*Data excerpts*:
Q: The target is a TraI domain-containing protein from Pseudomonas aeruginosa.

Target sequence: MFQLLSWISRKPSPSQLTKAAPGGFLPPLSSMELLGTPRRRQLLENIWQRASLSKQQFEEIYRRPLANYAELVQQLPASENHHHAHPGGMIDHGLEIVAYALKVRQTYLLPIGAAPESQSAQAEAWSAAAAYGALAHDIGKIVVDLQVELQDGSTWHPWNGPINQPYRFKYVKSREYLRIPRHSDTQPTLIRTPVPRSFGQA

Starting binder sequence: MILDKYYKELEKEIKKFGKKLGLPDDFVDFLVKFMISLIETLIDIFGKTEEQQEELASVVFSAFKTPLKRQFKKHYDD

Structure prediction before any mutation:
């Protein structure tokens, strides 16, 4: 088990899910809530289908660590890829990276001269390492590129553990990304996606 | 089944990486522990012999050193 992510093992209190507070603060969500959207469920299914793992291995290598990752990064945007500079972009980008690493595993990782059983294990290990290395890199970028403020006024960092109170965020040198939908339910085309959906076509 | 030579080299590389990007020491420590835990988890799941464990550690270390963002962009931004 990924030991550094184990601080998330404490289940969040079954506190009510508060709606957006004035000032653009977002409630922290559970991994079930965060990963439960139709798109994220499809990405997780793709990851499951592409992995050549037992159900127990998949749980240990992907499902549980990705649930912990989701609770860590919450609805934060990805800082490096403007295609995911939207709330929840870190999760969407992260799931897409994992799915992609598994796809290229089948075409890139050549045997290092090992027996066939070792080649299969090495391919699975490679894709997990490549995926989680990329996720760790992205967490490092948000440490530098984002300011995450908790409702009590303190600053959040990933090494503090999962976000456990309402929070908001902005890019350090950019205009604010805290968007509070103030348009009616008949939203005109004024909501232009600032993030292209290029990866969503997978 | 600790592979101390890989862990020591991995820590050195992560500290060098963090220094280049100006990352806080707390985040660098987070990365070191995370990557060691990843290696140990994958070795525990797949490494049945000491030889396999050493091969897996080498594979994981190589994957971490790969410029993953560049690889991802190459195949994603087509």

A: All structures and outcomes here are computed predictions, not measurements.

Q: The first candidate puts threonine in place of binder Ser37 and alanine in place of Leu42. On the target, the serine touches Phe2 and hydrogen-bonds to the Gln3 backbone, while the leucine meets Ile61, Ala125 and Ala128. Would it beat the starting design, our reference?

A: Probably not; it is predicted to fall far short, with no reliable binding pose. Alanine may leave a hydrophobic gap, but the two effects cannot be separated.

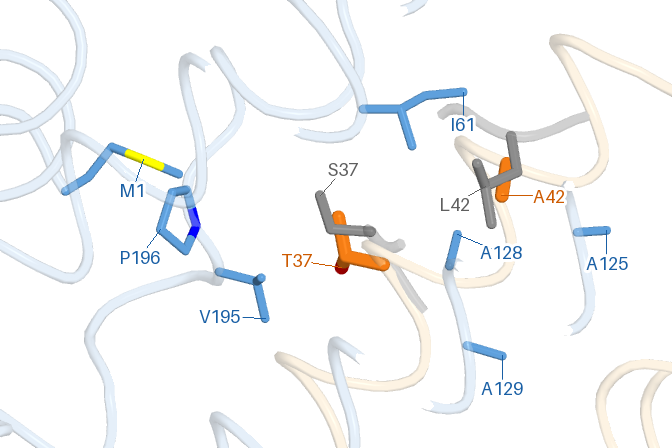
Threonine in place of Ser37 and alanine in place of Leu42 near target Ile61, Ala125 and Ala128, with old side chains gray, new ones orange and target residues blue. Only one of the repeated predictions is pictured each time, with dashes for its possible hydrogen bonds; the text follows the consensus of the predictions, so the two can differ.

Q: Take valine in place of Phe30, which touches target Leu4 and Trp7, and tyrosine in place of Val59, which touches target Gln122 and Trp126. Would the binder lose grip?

*Work required*:
Filter the records above for lines with "binder".

*Answer to this task*:
Starting binder sequence: MILDKYYKELEKEIKKFGKKLGLPDDFVDFLVKFMISLIETLIDIFGKTEEQQEELASVVFSAFKTPLKRQFKKHYDD
Q: The first candidate puts threonine in place of binder Ser37 and alanine in place of Leu42. On the target, the serine touches Phe2 and hydrogen-bonds to the Gln3 backbone, while the leucine meets Ile61, Ala125 and Ala128. Would it beat the starting design, our reference?
Q: Take valine in place of Phe30, which touches target Leu4 and Trp7, and tyrosine in place of Val59, which touches target Gln122 and Trp126. Would the binder lose grip?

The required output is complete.